WHAT YOU WILL DO:
The records sit below. Return every line in them that holds the word "Atribacterota".

SUPPLIED RECORDS:
============

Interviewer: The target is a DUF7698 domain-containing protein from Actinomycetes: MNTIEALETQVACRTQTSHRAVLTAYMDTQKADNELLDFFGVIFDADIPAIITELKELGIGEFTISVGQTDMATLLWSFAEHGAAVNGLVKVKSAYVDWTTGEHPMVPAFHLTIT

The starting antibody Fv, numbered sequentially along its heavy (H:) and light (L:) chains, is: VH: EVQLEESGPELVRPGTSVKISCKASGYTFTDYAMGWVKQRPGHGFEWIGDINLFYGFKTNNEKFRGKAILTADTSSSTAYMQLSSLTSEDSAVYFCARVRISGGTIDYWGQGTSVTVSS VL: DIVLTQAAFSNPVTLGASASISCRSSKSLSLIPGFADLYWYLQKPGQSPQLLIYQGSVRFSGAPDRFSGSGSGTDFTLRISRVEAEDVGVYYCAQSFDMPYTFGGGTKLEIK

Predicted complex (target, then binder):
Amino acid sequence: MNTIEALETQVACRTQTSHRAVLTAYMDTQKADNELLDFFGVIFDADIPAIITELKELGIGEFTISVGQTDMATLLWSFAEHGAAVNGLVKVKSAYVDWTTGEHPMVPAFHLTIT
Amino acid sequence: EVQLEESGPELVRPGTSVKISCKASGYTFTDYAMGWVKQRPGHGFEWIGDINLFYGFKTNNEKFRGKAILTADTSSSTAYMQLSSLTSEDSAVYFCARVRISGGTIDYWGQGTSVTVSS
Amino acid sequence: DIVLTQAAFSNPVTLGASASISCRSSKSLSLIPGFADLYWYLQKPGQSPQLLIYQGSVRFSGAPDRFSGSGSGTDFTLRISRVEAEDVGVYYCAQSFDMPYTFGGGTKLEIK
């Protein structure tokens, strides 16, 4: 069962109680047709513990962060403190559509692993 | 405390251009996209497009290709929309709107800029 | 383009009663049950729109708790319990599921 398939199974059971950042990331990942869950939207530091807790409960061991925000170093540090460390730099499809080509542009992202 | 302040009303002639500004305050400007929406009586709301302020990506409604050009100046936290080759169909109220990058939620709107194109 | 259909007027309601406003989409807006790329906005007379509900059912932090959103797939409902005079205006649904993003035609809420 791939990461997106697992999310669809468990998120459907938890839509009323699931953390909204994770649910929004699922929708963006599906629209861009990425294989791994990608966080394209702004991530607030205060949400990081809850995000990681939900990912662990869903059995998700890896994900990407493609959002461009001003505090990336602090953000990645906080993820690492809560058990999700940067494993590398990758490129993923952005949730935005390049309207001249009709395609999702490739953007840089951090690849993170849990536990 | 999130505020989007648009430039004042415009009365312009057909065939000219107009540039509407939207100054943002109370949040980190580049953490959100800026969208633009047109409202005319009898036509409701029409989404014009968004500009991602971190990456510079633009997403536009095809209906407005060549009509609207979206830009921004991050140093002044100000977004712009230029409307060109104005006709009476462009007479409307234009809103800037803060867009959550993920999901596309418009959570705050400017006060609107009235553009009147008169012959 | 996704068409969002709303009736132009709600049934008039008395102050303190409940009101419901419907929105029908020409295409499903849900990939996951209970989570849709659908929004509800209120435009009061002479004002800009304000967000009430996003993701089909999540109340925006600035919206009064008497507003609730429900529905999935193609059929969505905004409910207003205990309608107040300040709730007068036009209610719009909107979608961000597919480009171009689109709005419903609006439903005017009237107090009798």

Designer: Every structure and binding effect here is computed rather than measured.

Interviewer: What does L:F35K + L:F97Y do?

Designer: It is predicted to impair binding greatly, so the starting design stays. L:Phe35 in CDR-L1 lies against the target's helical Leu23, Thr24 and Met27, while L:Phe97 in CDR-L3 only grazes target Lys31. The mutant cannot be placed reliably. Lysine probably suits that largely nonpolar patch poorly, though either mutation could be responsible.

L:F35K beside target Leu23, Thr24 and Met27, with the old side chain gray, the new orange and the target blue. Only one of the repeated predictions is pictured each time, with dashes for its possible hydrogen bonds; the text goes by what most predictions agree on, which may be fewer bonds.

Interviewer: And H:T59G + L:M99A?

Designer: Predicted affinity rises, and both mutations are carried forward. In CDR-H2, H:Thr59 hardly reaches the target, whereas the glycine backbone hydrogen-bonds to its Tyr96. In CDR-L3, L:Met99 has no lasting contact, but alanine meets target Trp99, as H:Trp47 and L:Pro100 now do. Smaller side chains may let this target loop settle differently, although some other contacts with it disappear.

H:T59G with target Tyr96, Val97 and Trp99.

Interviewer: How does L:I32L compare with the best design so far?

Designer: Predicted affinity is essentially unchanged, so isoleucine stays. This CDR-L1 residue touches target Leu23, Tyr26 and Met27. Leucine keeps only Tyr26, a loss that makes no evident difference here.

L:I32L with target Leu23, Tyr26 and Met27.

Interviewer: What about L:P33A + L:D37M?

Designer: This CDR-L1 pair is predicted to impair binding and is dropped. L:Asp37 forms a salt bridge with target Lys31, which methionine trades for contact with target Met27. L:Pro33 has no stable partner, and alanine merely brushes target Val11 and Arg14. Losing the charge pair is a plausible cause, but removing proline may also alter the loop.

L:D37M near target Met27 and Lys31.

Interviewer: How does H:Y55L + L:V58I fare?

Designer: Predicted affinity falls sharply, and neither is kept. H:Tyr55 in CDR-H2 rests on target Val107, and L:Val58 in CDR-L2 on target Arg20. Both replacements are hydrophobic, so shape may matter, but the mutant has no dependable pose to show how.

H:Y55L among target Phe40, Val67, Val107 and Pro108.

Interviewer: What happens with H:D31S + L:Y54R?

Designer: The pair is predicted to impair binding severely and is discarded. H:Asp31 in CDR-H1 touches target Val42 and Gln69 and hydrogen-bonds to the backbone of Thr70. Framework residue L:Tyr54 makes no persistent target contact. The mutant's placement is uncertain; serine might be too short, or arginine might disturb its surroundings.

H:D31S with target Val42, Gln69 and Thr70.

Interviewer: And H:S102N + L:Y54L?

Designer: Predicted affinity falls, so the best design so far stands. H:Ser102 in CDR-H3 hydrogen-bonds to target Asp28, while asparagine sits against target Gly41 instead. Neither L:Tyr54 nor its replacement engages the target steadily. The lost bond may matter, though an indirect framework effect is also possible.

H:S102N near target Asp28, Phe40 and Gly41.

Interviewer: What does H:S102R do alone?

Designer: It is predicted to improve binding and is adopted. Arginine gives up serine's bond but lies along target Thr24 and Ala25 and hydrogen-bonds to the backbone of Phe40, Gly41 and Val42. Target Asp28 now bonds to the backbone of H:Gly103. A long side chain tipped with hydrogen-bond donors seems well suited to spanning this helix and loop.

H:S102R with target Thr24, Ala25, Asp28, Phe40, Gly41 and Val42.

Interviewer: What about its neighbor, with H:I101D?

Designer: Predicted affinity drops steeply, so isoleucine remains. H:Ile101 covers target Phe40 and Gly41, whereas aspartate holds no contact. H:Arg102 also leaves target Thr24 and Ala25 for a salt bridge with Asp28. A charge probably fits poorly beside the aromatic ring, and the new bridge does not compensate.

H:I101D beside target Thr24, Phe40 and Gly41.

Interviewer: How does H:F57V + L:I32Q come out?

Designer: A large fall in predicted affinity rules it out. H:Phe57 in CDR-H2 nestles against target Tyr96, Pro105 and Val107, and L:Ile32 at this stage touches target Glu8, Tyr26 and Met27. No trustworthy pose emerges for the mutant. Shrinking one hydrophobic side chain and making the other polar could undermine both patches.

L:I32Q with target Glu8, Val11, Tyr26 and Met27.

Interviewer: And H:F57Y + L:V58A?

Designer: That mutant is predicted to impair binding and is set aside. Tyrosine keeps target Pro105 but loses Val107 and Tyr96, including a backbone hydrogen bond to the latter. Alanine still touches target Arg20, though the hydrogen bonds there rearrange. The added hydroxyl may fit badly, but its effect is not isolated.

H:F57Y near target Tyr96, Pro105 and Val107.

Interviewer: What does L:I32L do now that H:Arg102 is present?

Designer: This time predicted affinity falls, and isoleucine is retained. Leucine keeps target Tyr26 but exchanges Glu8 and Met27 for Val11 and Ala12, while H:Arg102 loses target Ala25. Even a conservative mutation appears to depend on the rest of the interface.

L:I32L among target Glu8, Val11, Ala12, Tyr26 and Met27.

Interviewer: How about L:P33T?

============

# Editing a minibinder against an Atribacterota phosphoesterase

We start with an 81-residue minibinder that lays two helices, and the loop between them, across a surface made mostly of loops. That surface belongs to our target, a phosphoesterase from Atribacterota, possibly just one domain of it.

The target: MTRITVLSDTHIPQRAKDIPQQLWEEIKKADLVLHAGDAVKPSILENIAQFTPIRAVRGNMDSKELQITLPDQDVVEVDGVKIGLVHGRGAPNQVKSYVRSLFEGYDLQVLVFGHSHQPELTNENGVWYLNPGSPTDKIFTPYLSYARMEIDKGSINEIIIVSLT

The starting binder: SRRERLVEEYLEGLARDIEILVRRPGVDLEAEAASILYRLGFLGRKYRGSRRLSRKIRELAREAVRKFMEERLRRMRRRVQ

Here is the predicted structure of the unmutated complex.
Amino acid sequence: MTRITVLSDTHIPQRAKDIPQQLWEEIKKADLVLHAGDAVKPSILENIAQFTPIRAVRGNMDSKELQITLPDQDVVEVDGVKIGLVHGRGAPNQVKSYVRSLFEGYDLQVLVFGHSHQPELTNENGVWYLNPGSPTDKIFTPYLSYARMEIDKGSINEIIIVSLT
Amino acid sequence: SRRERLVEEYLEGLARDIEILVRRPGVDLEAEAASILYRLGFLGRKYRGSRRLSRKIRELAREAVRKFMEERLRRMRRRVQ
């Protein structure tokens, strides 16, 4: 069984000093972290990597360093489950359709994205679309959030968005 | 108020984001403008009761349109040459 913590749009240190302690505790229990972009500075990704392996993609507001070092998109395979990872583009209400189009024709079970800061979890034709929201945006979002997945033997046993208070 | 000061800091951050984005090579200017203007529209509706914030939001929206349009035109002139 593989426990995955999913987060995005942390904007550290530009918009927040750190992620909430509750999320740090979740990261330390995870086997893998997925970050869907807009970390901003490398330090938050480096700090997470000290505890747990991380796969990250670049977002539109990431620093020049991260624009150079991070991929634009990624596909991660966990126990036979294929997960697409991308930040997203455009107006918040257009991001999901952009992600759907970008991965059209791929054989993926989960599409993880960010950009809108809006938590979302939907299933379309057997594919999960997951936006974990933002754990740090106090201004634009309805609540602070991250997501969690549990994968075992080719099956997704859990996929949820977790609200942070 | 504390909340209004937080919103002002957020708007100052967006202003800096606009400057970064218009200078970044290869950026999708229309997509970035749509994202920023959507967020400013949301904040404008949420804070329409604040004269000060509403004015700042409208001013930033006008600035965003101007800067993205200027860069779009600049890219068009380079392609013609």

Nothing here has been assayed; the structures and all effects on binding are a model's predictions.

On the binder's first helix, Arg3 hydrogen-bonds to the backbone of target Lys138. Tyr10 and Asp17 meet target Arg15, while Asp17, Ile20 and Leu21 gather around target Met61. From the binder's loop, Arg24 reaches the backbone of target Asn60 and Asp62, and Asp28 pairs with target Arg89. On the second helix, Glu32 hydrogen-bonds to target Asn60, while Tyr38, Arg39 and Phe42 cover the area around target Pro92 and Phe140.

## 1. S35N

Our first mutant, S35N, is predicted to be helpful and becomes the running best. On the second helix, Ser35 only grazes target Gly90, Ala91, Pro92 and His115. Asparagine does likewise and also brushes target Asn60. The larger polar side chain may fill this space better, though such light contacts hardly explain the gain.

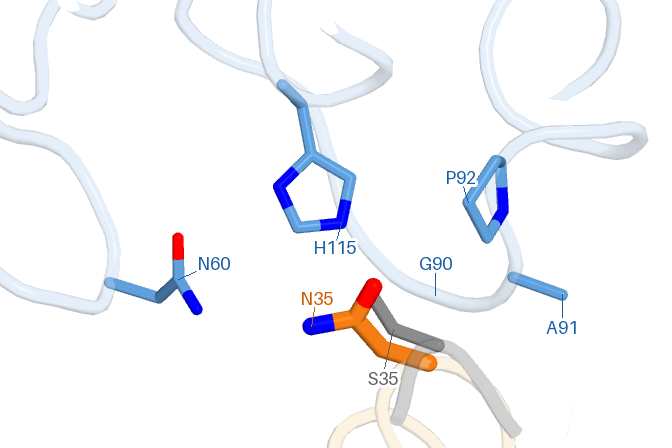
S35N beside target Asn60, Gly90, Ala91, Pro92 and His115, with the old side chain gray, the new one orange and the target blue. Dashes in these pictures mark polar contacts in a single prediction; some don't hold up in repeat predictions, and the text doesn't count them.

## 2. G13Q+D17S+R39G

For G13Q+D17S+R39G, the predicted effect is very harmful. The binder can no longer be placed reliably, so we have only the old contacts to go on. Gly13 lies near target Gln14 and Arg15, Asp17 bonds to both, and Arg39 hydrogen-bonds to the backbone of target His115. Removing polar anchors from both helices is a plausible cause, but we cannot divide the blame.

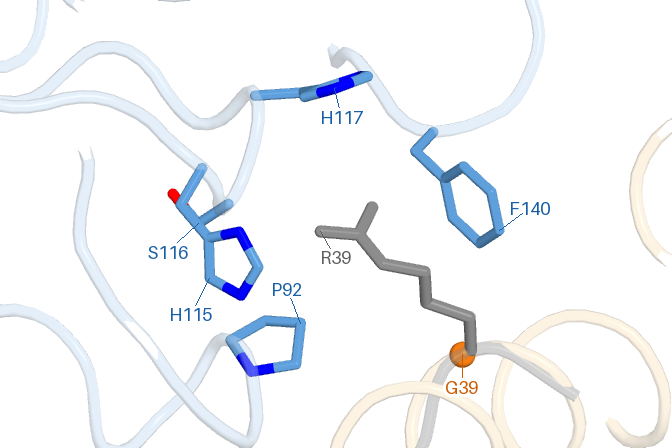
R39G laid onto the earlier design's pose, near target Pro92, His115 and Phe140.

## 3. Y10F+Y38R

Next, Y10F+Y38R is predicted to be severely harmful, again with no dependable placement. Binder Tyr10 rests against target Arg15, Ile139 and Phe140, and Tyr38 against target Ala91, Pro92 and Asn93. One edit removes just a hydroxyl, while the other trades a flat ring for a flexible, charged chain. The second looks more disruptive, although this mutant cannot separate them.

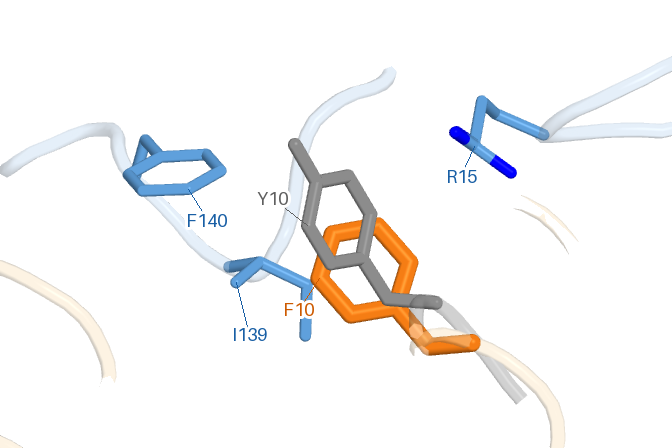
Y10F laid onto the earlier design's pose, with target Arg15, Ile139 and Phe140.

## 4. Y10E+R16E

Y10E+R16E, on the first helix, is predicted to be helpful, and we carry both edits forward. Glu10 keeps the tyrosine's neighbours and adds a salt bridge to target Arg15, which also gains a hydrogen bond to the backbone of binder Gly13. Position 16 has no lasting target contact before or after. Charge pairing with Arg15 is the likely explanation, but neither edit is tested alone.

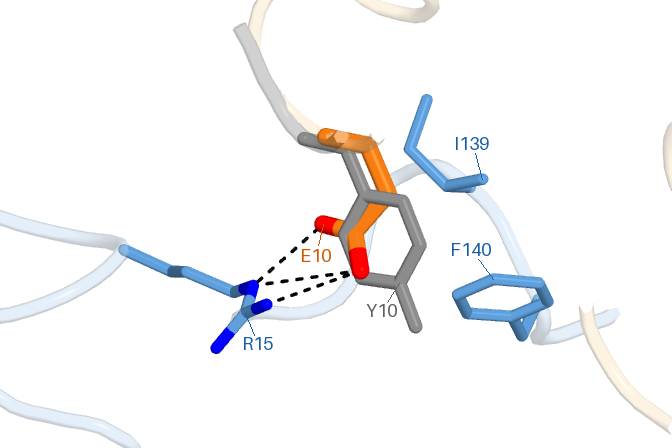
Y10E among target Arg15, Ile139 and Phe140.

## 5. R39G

============

WRITTEN ANSWER:
# Editing a minibinder against an Atribacterota phosphoesterase
We start with an 81-residue minibinder that lays two helices, and the loop between them, across a surface made mostly of loops. That surface belongs to our target, a phosphoesterase from Atribacterota, possibly just one domain of it.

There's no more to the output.